> **Exercise instructions**
Whenever the word "NLGLSKEELEELEYRDIIENPILLNFLQLLKSMSSKKEVEKQIGSIVNMIKKLASSKRVRKLAKEYLIKAVKKYKKPSVKVDVEKVVEELFNQ" turns up in a line of the data below, copy that line.

BEGIN Data in this exercise

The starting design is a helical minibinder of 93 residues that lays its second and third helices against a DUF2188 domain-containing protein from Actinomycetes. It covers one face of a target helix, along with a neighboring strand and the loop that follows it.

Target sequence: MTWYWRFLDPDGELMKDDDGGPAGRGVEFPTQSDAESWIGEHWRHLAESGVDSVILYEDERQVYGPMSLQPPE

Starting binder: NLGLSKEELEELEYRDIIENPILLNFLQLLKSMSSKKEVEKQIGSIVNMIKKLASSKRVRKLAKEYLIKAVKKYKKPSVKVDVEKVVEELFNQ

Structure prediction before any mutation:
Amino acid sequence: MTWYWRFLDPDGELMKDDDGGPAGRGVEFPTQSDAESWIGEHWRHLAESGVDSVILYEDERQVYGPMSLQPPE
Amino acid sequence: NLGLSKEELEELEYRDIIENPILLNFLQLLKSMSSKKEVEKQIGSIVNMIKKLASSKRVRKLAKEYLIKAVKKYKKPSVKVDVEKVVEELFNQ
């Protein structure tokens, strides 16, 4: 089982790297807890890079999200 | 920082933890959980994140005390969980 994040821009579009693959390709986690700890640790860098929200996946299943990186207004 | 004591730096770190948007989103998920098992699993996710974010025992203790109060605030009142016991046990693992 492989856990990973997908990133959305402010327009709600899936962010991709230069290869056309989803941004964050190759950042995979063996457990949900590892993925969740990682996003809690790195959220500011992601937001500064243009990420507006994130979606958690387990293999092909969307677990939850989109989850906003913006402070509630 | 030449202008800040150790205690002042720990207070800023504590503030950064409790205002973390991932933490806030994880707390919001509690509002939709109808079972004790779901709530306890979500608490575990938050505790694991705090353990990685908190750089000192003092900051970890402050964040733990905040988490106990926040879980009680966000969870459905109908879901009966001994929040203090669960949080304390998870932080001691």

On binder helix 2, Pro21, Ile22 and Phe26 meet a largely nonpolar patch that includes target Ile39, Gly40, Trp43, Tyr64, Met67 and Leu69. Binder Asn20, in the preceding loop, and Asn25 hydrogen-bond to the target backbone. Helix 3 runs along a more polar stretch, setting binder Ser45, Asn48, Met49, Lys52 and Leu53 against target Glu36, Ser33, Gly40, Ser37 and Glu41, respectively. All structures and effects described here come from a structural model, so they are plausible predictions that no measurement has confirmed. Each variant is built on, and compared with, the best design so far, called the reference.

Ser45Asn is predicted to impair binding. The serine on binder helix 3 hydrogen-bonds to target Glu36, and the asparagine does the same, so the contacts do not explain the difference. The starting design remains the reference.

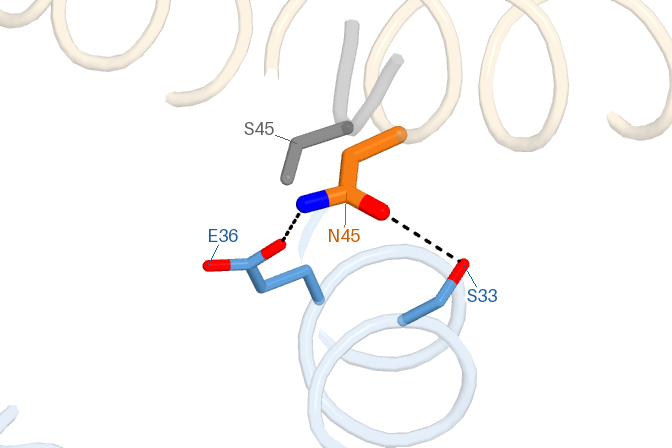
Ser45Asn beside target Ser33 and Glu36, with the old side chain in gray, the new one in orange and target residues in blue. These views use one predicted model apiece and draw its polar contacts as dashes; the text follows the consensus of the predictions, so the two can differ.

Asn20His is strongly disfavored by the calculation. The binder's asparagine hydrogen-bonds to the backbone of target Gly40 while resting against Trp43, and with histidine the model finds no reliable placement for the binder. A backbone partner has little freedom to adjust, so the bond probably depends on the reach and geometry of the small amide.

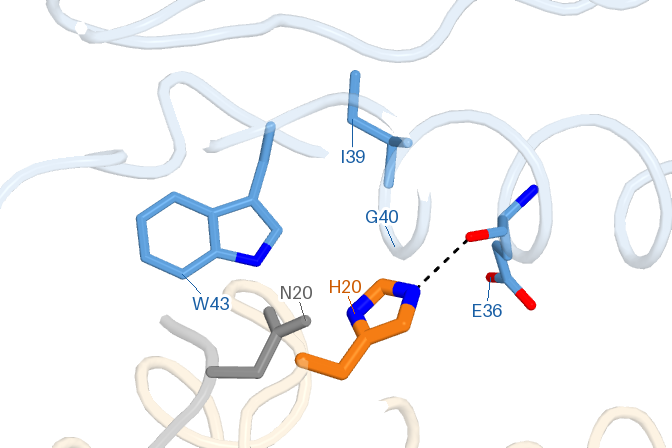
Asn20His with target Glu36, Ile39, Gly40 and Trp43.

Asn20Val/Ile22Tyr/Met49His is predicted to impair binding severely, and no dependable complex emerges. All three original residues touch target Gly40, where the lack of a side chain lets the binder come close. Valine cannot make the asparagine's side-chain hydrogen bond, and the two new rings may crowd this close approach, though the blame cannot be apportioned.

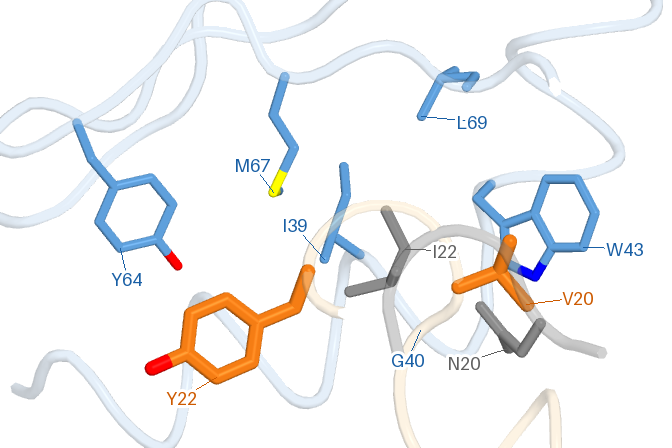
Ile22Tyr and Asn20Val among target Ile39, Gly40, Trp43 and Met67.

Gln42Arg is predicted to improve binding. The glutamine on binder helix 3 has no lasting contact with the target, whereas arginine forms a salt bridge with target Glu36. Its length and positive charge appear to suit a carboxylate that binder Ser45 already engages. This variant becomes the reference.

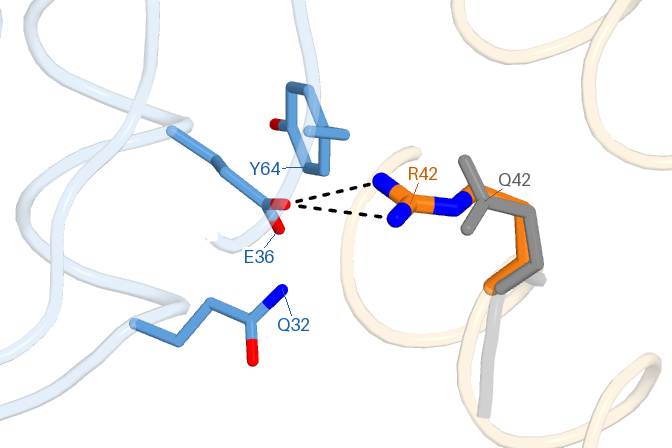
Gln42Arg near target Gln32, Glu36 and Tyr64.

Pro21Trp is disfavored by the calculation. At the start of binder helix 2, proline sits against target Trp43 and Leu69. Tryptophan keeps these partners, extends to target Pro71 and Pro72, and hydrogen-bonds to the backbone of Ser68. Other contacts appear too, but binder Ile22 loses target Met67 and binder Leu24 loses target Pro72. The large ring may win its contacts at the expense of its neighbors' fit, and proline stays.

END Data in this exercise

> **Exercise result**
Starting binder: NLGLSKEELEELEYRDIIENPILLNFLQLLKSMSSKKEVEKQIGSIVNMIKKLASSKRVRKLAKEYLIKAVKKYKKPSVKVDVEKVVEELFNQ
Amino acid sequence: NLGLSKEELEELEYRDIIENPILLNFLQLLKSMSSKKEVEKQIGSIVNMIKKLASSKRVRKLAKEYLIKAVKKYKKPSVKVDVEKVVEELFNQ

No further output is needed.